- Data section -
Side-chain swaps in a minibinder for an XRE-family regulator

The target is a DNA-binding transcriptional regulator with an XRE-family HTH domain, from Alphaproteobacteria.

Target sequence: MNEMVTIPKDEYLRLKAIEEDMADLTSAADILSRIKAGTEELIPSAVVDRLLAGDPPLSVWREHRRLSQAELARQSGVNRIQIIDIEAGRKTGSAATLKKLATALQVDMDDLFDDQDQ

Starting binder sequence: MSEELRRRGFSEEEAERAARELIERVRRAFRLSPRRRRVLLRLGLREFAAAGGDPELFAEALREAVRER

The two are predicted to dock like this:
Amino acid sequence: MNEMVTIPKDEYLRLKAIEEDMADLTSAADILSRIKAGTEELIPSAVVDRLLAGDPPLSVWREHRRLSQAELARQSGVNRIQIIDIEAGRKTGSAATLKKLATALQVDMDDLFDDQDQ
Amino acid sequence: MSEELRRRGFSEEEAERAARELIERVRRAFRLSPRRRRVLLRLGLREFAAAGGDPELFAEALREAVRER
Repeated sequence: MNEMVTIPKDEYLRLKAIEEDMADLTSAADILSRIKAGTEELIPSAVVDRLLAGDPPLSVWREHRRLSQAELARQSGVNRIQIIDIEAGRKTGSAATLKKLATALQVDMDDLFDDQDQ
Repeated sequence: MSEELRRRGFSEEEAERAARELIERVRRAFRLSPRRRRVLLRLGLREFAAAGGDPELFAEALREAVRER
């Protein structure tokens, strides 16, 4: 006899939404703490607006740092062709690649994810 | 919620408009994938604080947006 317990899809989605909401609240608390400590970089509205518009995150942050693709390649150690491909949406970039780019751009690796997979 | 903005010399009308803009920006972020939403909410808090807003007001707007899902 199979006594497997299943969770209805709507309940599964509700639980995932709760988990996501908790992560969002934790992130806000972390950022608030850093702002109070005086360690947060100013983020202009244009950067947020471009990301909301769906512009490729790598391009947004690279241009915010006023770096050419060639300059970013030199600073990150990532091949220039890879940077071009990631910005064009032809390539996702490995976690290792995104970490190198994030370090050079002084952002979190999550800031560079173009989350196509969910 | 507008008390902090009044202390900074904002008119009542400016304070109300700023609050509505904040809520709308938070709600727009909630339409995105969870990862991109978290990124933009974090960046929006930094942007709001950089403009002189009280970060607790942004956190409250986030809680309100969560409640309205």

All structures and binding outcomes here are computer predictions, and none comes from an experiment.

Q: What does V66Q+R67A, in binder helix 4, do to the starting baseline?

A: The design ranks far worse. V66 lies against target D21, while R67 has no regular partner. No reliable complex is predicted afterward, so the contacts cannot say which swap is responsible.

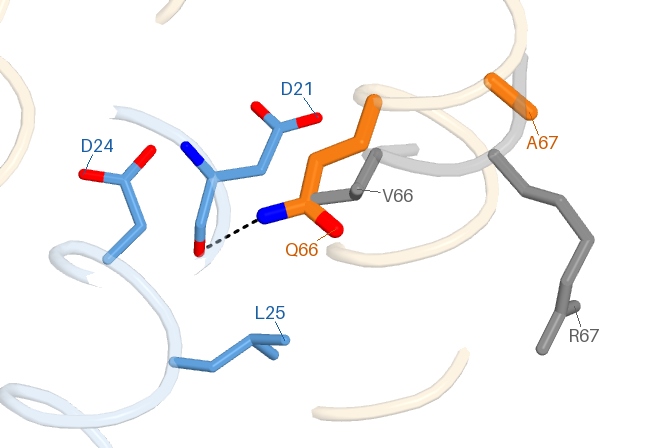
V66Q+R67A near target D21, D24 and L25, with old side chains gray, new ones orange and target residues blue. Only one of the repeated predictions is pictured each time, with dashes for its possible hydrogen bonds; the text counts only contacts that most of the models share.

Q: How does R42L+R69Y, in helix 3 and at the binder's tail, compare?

- Task -
Where the string "helix" appears in a line of the listing, copy that line.

- Task response -
Q: What does V66Q+R67A, in binder helix 4, do to the starting baseline?
Q: How does R42L+R69Y, in helix 3 and at the binder's tail, compare?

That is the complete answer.